Swedish search engine providing directories and maps

Hitta.se ("Find.se") is a Swedish search engine that offers telephone directory, addresses and maps.

The site was founded in June 2004. In February 2005, Hitta.se's parent company TA Teleadress Information Holding AB was bought by Aftonbladet Hierta, who owns the tabloid newspaper Aftonbladet, for 200 million Swedish krona. It has since been a part of the Norwegian Schibsted group.

For some areas they also offer photos of facades in the city centres. This service was launched in October 2005 for the metropolitan areas Stockholm, Gothenburg and Malmö. In April 2006, Hitta.se added satellite and aerial photos to their map service.
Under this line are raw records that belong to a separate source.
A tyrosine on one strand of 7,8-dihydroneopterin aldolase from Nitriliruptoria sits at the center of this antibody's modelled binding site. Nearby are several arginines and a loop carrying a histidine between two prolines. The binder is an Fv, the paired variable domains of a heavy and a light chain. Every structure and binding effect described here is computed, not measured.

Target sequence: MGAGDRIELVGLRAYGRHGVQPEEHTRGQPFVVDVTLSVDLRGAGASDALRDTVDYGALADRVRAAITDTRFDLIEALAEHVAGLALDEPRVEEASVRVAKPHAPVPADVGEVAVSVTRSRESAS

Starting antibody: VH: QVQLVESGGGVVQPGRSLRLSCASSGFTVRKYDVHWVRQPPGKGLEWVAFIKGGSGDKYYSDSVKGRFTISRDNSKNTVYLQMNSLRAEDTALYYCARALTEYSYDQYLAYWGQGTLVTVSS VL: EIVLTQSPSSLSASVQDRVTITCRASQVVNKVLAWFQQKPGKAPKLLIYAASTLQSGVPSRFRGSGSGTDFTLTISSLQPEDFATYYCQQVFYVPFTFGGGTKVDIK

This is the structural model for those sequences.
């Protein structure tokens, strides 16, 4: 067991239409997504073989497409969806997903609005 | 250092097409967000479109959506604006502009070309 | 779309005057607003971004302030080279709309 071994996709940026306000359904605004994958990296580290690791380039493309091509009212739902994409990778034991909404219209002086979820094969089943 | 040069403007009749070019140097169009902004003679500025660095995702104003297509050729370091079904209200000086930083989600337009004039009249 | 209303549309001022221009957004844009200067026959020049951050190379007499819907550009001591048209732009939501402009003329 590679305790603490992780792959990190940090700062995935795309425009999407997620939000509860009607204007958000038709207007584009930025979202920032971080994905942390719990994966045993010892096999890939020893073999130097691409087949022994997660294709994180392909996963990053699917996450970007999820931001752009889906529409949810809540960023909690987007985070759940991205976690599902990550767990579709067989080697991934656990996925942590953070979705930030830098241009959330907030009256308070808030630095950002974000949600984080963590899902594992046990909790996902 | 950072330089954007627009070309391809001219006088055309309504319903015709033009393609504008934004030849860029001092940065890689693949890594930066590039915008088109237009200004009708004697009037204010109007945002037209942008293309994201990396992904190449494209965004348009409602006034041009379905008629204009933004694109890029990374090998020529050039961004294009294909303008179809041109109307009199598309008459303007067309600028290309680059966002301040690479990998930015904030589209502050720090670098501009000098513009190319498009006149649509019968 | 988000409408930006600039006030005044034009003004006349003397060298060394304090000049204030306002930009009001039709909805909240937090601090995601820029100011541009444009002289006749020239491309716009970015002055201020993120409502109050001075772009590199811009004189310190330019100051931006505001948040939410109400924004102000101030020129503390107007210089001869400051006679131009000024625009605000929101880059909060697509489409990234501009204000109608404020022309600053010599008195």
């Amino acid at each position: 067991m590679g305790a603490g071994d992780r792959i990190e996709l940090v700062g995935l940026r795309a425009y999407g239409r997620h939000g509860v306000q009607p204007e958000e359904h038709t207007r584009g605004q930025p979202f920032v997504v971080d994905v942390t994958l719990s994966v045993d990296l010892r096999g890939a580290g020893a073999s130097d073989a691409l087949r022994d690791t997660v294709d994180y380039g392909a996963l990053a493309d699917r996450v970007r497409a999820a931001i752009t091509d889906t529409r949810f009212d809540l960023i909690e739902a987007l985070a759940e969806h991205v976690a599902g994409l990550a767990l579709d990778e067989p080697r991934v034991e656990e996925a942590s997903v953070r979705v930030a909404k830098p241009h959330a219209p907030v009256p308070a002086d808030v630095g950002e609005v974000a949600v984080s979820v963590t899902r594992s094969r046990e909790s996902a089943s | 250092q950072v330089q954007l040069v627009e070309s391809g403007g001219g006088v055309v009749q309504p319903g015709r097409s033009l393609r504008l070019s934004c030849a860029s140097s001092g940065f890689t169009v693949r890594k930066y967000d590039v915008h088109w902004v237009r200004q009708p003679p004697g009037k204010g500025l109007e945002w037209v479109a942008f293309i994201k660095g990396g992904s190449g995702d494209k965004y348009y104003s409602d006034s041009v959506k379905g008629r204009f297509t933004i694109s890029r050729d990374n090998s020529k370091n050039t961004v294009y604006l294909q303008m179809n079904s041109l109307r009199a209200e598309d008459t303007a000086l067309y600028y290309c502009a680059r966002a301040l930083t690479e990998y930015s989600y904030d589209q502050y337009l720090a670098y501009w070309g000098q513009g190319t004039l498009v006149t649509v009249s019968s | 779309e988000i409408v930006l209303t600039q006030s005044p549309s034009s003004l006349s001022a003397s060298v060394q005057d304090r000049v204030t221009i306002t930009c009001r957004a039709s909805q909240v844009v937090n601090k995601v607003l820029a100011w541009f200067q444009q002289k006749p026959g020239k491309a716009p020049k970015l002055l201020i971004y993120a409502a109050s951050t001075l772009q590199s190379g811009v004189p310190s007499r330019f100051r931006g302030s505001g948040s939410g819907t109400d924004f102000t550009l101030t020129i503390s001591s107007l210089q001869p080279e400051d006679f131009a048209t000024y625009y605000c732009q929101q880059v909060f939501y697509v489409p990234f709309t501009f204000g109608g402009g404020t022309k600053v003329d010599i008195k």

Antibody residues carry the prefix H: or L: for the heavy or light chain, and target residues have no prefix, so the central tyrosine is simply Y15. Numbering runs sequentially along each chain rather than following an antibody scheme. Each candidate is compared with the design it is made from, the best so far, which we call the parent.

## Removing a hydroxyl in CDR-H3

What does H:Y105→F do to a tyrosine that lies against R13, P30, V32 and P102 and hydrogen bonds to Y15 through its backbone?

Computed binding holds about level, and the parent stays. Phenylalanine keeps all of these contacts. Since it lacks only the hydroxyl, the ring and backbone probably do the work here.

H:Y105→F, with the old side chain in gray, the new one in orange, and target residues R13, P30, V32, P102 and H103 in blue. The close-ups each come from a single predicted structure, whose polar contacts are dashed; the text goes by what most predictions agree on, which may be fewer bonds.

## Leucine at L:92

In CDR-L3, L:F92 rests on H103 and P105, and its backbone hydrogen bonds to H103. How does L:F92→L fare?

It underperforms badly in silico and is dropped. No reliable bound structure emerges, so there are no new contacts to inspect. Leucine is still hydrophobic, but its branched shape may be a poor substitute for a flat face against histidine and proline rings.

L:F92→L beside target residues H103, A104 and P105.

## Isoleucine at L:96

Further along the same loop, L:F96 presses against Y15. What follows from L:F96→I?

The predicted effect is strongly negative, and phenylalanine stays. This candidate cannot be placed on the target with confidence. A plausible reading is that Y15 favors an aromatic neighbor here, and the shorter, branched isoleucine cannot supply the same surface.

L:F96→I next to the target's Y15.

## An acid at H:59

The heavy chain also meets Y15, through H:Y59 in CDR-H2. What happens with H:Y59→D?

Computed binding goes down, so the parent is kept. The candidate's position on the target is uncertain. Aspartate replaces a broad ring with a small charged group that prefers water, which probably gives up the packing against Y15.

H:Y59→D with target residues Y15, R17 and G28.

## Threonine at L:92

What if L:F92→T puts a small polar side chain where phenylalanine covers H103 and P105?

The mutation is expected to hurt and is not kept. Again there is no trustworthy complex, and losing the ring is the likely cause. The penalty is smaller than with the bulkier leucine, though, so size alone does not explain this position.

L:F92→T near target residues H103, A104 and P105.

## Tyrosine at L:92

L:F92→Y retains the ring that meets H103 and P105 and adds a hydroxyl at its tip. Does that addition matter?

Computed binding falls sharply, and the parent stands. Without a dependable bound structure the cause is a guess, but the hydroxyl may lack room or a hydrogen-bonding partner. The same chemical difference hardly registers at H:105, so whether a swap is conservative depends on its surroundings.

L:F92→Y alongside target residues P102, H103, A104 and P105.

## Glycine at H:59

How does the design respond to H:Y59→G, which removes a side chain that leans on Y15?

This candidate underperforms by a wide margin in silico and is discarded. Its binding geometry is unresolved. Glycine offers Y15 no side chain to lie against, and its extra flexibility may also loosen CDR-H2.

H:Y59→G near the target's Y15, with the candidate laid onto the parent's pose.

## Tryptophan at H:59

In May 2008, a new three-dimensional map service called "Hitta.se 3D" was launched. It used technology from C3 Technologies, which was part of the defence corporation Saab AB, to create a detailed three-dimensional map of Stockholm. Then the software developer Agency9 used Java to create the interface which allows one to navigate through the map. The first map covers 200 square kilometers and was created using finetuned cameras which took 60,000 pictures from an altitude of 600 meters during three days. The 3D map is initially put into a "lab" section to point out that it is still in development. The technology used is based on stereovision, as the many images taken, from different angles, have precise coordinates linked to them. The down side of using this technique over the technique used by Google Earth (where buildings are created by hand) is that transparent buildings or open structures like cranes are not rendered correctly. The system can not cope with that yet as this would require very accurate calculations.